_ABOUT THIS EXERCISE_
Scan the records below for the word "rests" and give only the number of lines that hold it.

_Collected data_

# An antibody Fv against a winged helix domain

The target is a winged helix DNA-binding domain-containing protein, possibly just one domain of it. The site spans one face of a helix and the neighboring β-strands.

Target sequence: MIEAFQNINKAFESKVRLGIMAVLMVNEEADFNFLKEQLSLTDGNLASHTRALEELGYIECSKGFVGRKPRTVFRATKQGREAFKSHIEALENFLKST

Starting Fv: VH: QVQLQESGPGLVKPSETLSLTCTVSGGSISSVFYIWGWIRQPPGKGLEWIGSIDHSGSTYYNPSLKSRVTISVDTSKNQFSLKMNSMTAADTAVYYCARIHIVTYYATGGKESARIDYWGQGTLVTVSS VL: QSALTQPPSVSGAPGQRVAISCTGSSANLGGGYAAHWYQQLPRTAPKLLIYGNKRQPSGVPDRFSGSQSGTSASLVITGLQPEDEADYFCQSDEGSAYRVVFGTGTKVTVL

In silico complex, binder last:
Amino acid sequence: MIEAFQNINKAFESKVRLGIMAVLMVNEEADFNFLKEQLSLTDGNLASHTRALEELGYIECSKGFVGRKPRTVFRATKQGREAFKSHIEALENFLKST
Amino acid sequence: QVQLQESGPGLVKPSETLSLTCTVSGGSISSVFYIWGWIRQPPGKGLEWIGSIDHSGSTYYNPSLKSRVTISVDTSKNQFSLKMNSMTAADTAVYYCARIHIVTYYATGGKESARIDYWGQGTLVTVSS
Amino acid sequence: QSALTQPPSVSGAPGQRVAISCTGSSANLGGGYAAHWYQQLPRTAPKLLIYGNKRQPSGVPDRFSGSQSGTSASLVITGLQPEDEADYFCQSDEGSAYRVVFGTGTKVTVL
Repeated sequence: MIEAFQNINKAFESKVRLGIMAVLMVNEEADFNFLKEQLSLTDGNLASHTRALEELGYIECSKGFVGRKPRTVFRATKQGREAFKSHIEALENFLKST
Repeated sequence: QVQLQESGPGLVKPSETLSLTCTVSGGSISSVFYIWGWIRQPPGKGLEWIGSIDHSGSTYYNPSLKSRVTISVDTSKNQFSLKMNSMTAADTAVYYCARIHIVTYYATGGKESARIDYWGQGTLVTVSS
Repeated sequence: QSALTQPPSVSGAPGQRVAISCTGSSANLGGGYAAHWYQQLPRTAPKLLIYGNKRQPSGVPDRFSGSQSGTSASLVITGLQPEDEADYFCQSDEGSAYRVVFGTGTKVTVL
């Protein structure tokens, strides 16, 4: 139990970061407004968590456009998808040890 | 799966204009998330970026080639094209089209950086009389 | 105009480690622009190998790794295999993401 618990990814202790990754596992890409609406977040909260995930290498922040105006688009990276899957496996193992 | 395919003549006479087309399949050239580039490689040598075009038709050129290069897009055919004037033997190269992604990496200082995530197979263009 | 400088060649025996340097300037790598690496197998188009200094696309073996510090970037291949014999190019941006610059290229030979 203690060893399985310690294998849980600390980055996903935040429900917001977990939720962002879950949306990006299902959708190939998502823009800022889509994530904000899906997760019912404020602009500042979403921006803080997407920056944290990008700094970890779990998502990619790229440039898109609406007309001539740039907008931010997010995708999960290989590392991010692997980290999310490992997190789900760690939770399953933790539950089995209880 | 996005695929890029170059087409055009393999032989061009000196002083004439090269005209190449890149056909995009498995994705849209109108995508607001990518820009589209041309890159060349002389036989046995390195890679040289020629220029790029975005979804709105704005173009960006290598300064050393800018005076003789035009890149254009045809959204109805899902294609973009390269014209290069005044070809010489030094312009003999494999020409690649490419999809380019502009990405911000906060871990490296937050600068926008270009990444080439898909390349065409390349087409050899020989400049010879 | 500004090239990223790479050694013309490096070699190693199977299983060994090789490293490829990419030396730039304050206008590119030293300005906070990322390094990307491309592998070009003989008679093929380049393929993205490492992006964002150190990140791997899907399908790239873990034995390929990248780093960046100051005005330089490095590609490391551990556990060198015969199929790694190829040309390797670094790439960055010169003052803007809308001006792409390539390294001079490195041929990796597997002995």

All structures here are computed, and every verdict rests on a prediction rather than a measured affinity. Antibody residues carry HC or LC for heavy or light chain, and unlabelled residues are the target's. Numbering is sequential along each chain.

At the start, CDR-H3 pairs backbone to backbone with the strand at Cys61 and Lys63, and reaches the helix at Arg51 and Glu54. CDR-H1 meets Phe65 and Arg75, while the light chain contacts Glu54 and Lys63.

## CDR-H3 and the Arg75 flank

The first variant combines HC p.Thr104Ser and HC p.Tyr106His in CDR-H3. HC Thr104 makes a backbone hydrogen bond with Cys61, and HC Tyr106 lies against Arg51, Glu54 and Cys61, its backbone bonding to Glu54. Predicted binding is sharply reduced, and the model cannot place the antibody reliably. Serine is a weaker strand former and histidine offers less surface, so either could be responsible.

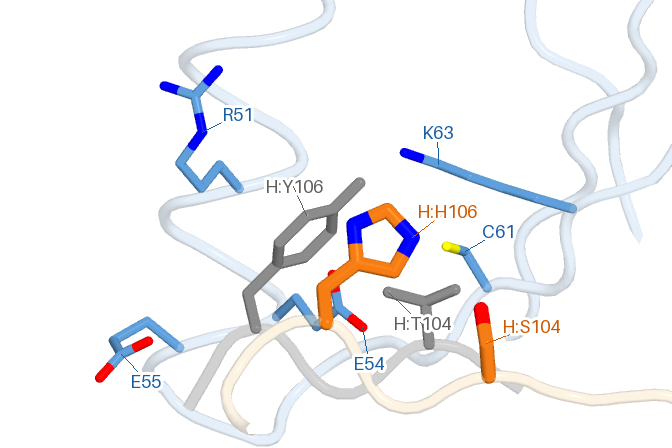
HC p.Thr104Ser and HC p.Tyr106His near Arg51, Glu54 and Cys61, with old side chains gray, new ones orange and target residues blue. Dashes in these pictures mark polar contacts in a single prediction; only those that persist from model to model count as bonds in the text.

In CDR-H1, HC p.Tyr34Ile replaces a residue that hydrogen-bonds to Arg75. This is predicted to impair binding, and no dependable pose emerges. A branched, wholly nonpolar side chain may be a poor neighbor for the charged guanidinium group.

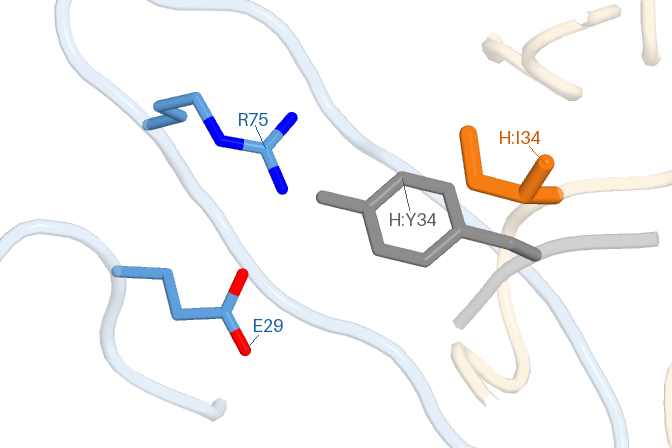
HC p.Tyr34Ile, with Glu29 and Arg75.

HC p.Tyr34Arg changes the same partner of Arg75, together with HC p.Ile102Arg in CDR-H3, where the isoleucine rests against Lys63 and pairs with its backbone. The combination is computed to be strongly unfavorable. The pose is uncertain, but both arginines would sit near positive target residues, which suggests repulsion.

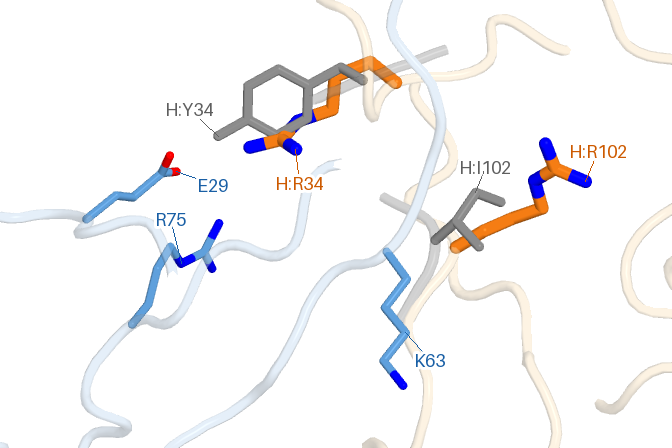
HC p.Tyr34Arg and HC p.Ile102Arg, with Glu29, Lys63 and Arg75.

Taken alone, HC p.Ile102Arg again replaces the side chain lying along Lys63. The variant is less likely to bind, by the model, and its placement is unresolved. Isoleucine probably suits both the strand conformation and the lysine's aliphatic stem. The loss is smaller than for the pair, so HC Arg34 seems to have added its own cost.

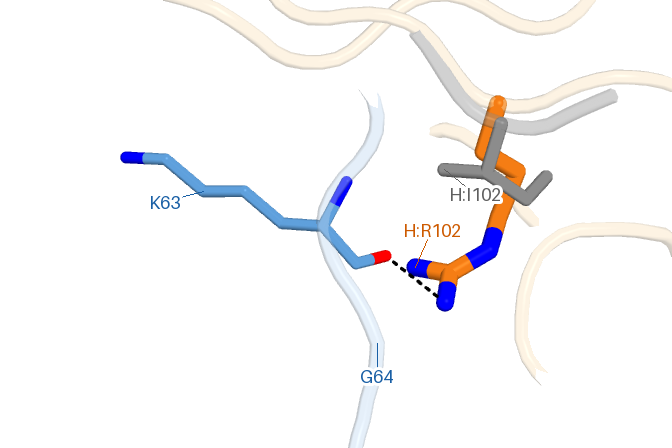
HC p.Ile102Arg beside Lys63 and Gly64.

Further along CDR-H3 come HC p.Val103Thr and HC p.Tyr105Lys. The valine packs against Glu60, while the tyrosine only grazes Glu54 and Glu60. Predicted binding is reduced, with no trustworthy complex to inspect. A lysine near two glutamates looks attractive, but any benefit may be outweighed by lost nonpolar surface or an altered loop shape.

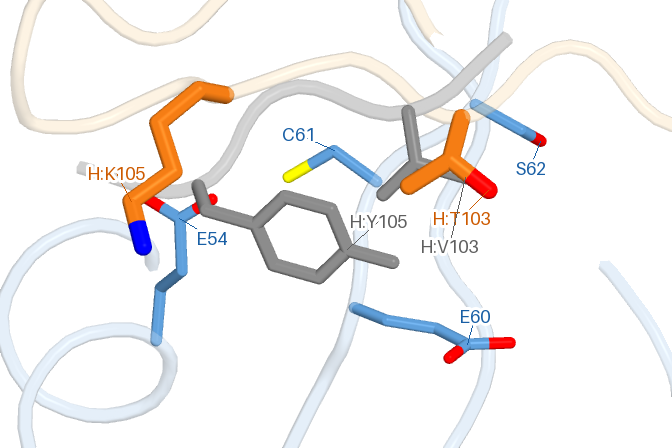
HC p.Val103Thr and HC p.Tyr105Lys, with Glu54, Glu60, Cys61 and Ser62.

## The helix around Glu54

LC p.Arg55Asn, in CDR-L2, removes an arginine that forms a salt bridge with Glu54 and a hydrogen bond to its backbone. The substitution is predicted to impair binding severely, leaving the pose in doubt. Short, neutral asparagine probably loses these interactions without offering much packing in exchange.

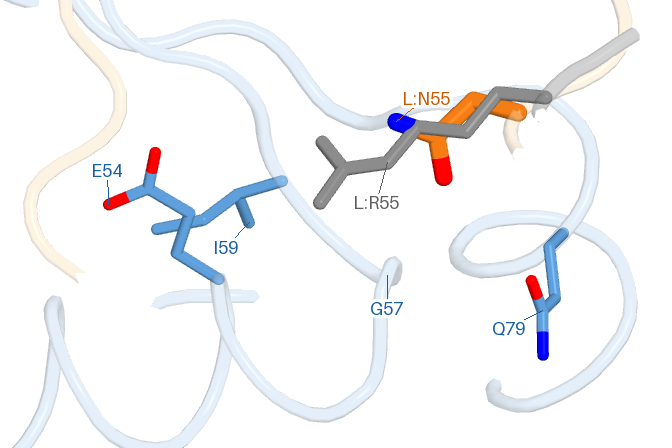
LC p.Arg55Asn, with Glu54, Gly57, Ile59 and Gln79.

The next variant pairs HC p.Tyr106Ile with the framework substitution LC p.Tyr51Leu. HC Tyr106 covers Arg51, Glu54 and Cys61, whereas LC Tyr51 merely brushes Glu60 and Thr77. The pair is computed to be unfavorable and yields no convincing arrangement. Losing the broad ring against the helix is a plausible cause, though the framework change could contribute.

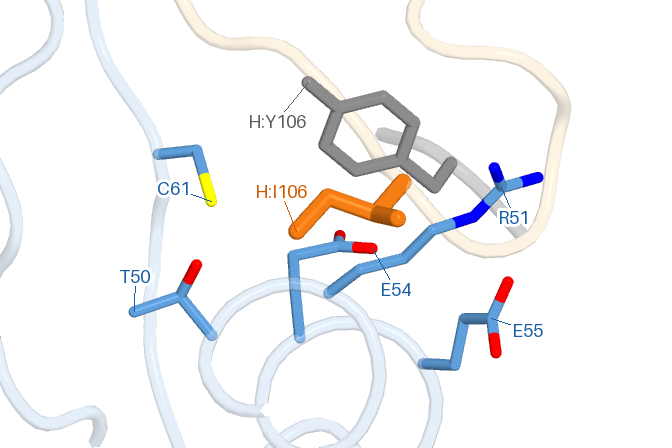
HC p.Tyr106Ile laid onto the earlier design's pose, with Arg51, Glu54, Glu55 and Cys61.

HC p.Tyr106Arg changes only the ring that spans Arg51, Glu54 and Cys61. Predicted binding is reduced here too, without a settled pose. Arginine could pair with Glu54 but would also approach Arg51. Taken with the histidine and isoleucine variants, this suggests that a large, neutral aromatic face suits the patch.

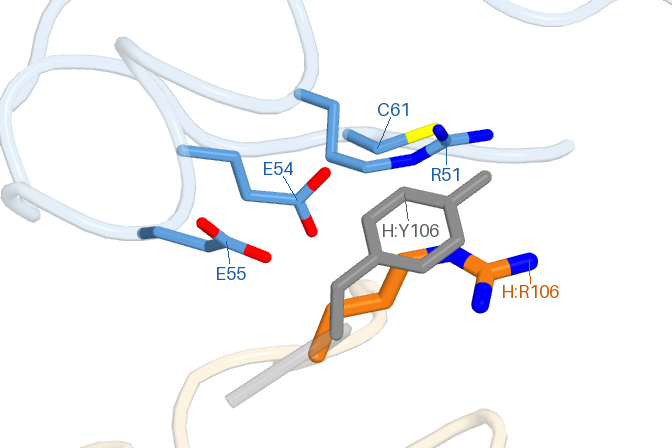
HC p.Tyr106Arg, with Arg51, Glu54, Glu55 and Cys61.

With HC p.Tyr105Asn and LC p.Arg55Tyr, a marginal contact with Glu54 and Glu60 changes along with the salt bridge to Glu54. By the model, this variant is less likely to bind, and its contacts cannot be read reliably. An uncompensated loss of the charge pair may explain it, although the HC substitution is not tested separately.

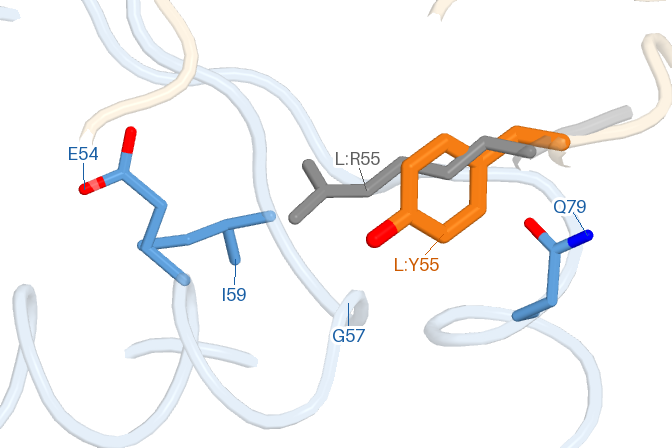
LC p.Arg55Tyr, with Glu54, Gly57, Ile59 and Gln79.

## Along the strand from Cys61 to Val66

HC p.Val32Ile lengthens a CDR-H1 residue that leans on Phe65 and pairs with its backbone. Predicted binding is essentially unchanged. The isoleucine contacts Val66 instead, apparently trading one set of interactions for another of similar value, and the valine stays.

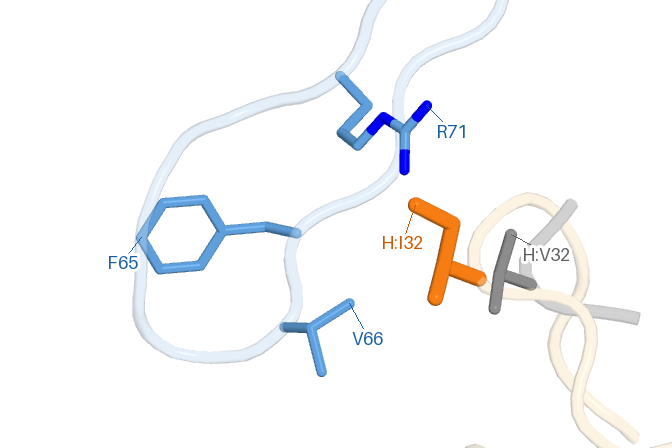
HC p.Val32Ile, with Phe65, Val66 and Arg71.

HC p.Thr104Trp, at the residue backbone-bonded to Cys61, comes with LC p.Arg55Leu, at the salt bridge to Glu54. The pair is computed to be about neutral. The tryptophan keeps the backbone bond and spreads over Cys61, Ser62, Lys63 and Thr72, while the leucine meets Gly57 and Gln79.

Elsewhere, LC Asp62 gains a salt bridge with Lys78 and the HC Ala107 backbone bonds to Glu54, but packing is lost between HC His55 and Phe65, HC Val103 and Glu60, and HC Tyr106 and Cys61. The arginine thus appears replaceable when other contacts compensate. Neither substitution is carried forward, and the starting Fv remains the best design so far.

_EXERCISE SOLUTION_
2